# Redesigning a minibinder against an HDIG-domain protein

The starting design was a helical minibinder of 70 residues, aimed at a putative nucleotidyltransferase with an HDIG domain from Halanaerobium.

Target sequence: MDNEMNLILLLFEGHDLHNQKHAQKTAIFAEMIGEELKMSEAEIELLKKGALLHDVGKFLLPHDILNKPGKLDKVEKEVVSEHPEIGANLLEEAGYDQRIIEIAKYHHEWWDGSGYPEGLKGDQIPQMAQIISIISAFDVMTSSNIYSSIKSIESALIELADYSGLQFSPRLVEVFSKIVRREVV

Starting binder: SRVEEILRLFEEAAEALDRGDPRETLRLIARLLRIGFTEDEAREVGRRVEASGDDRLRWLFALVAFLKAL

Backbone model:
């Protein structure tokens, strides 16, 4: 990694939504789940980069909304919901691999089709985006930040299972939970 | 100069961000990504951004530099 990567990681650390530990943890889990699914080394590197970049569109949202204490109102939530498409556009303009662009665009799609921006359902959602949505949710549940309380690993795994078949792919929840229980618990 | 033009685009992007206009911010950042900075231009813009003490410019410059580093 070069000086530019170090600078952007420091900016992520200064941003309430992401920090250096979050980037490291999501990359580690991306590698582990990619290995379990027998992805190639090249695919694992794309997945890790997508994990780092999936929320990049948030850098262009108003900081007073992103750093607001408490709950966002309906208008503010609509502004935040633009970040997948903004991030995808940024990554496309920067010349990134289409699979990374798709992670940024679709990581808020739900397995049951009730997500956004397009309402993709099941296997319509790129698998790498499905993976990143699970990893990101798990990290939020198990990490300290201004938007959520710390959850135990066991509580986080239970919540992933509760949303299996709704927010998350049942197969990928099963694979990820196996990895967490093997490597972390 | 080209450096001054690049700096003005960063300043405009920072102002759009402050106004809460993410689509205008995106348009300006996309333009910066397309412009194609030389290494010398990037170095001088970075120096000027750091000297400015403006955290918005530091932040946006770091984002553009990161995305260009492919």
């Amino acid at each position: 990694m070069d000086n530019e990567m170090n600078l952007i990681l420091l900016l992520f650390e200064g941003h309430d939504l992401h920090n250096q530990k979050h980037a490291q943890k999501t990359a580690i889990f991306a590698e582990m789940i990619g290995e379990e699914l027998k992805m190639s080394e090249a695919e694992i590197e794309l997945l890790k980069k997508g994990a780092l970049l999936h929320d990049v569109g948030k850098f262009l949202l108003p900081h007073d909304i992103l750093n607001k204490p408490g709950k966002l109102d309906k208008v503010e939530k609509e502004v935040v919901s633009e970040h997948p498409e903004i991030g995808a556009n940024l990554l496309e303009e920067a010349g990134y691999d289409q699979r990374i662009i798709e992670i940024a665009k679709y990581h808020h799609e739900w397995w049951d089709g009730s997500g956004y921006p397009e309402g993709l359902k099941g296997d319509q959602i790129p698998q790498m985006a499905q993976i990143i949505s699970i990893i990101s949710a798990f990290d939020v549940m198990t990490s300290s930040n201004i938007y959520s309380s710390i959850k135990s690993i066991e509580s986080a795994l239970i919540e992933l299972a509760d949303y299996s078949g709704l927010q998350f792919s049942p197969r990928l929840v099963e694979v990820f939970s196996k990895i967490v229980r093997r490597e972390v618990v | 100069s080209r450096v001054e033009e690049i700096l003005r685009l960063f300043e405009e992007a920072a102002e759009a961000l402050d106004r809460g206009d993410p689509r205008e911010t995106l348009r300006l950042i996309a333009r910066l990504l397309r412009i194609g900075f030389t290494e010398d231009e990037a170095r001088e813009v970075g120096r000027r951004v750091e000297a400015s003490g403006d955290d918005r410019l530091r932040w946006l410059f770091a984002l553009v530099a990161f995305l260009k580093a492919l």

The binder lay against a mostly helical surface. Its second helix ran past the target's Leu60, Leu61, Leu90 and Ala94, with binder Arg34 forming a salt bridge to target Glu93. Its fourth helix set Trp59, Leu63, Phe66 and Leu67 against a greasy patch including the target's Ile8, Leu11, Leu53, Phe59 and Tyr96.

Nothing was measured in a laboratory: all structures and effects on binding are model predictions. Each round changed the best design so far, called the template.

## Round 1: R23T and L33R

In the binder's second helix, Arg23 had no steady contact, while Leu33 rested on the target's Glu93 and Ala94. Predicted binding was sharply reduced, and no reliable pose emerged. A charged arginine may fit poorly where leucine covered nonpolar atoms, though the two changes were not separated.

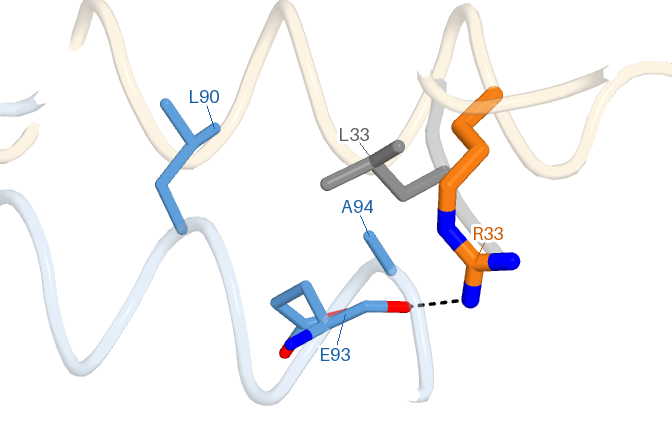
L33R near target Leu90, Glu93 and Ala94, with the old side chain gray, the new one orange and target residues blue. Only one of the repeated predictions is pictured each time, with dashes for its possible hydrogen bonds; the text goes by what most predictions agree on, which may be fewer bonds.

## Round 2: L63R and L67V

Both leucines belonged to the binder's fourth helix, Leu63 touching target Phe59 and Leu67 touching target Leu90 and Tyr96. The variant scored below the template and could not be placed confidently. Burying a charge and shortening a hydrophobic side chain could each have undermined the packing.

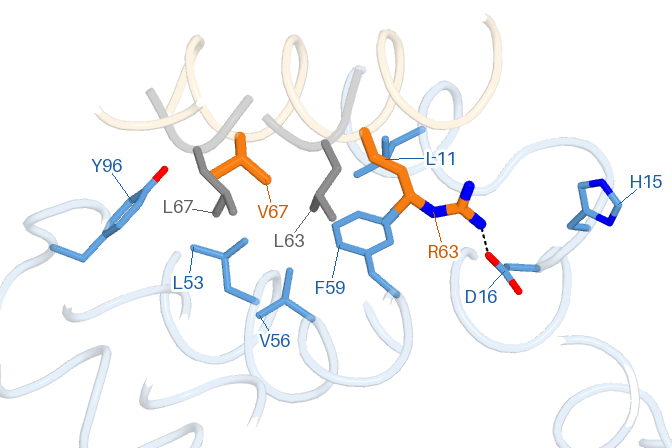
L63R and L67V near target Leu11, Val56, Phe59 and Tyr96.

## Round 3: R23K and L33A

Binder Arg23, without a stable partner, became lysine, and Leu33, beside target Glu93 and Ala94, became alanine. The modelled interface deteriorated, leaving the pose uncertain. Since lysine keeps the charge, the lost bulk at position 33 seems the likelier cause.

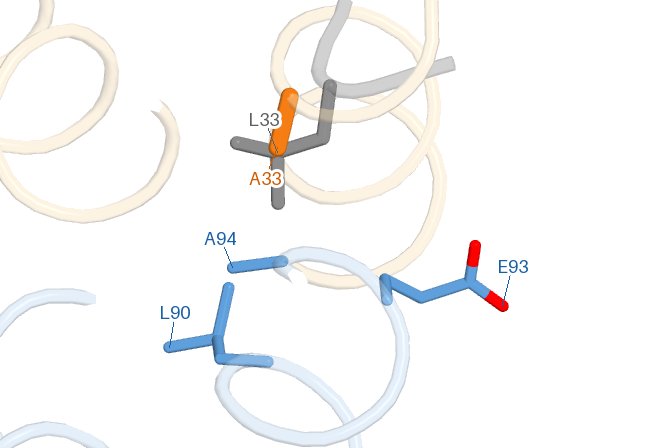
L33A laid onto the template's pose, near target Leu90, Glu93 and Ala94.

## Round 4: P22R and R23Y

----

- EXERCISE
Look through the data above and return exactly the lines from the one that contains "L63R and L67V near" to the one that contains "## Round 3: R23K and L33A", inclusive, with nothing else.

- WRITTEN SOLUTION
L63R and L67V near target Leu11, Val56, Phe59 and Tyr96.

## Round 3: R23K and L33A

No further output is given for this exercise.